Гормли покачал головой.
— Об этом речь не идет — по крайней мере пока. Гарри мрачно улыбнулся.
— Итак, мы должны стать “друзьями”, да? Взяв стул, Гормли сел напротив Гарри.
— Гарри, никто, кроме меня, о вас не узнает. Обещаю вам. И мы действительно станем друзьями. Потому что мы с вами нужны друг другу и потому что в нас нуждаются другие. Хорошо, допускаю, вы уверены в том, что вы во мне не нуждаетесь, что я последний человек из тех, кто вам необходим. Но это только сейчас. Вы будете нуждаться во мне! Уверяю вас!
Гарри смотрел, прищурив глаза.
— А собственно, зачем я вам понадобился?
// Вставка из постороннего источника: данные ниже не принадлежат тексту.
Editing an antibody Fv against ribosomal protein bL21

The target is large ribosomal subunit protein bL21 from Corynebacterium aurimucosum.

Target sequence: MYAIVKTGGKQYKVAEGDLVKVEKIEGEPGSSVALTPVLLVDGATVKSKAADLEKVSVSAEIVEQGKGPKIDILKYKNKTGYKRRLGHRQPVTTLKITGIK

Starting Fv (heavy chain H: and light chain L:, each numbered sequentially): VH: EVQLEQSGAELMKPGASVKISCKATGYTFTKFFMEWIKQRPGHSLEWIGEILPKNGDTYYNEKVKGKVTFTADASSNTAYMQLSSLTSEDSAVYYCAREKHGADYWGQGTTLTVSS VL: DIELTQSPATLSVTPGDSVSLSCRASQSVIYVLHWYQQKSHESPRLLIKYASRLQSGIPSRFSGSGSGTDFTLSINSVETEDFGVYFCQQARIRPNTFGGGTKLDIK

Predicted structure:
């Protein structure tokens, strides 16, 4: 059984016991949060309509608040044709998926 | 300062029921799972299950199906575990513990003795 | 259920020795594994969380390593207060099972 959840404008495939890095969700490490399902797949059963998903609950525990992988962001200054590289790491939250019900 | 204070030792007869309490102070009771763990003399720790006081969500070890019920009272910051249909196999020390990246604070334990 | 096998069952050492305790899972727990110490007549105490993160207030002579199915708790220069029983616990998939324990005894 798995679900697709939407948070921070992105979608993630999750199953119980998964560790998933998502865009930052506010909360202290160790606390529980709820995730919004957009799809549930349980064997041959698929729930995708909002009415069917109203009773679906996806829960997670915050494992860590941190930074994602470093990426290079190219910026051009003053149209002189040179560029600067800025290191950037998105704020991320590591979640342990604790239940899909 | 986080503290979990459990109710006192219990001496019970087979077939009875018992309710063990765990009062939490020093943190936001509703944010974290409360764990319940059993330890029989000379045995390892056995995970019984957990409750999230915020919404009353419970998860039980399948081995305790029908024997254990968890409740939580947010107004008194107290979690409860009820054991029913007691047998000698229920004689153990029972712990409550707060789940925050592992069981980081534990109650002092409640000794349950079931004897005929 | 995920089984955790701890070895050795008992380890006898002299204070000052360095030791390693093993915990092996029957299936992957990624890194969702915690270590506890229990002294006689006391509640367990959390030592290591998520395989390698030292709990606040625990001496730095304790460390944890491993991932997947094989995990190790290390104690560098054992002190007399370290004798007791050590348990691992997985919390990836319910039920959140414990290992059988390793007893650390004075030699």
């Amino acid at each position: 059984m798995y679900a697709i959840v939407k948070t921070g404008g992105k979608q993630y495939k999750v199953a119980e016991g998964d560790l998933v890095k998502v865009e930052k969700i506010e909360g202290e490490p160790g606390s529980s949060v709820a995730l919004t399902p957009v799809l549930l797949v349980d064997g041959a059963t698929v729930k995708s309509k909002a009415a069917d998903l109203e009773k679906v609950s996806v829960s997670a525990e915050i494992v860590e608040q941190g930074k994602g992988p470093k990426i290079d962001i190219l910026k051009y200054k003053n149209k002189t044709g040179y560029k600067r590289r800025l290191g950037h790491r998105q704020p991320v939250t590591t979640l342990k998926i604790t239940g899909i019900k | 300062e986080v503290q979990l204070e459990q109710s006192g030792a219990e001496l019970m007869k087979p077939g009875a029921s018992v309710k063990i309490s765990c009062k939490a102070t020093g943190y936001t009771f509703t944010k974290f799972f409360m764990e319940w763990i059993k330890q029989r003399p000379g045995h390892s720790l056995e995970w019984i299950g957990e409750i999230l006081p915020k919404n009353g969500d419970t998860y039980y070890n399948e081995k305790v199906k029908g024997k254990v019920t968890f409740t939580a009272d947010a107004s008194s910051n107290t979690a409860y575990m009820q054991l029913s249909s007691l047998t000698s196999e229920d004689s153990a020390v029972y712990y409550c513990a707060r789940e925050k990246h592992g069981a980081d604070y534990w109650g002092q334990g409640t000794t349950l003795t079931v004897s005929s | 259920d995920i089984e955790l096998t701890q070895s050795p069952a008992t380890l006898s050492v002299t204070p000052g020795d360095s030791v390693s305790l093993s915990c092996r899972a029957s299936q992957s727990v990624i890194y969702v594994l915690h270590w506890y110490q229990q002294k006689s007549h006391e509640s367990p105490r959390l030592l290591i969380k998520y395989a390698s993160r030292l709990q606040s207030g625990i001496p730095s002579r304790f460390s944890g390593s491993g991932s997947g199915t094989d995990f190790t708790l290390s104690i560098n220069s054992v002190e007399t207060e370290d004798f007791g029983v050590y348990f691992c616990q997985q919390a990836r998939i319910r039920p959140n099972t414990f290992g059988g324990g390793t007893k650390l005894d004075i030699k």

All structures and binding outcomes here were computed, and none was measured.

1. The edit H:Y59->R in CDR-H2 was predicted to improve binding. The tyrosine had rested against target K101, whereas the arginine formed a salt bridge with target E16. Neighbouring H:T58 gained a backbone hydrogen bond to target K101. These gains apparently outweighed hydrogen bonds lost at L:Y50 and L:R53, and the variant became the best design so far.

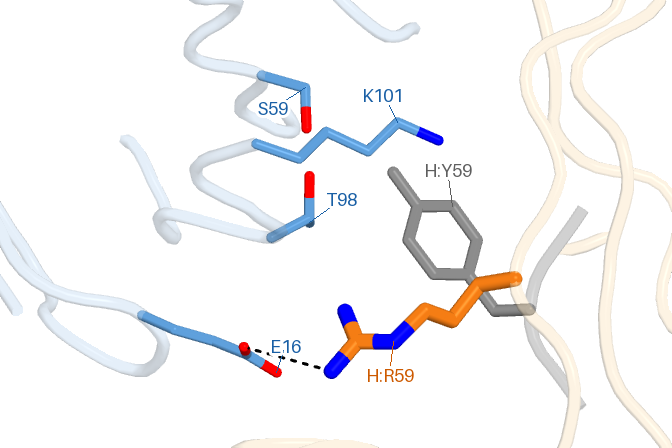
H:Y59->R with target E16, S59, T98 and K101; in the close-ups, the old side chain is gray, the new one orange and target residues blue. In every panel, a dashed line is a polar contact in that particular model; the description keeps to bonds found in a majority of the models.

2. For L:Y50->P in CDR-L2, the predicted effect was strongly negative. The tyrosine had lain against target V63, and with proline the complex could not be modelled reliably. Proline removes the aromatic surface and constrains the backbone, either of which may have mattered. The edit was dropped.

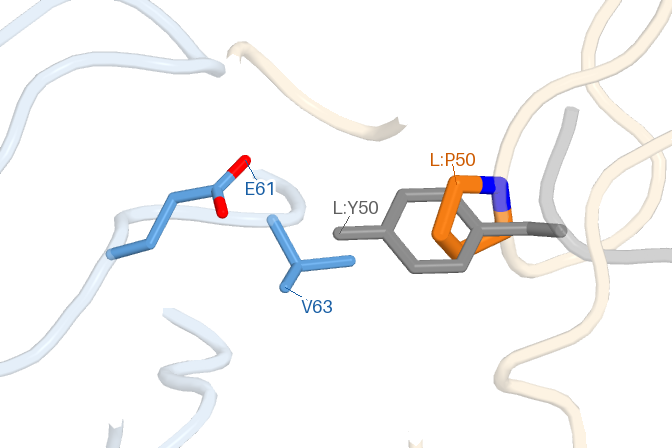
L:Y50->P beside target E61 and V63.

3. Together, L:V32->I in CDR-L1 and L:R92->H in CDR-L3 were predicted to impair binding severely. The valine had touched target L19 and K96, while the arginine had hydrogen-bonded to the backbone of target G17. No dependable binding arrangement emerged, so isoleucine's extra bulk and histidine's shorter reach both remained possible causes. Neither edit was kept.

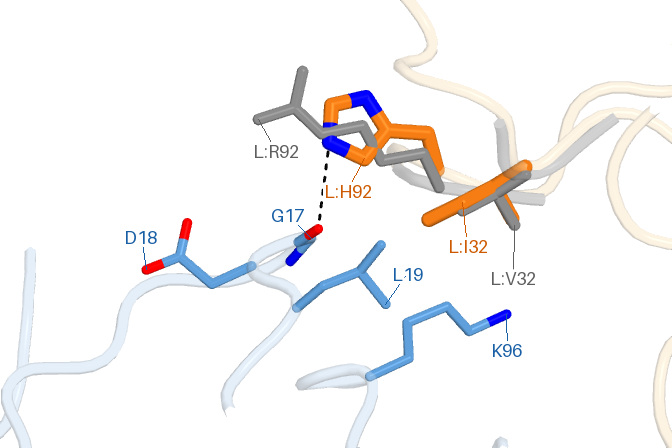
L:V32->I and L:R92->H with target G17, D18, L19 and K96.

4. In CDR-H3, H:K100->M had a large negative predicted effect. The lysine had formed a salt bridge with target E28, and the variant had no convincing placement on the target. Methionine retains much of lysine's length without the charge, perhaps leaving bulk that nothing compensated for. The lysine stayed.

Думаю, прежде чем я вам что-либо расскажу — прежде, чем я признаю сам факт, — вам следует объяснить мне кое-что.
Ничего другого Гормли и не ожидал. Он кивнул и внимательно посмотрел в настороженные, вопрошающие глаза, затем глубоко вздохнул и начал:
— Да, совершенно очевидно, что я должен сделать это. Вы знаете мое имя, а теперь я скажу вам, кто я такой, чем зарабатываю себе на жизнь. И, самое главное, я расскажу вам о тех, с кем я работаю.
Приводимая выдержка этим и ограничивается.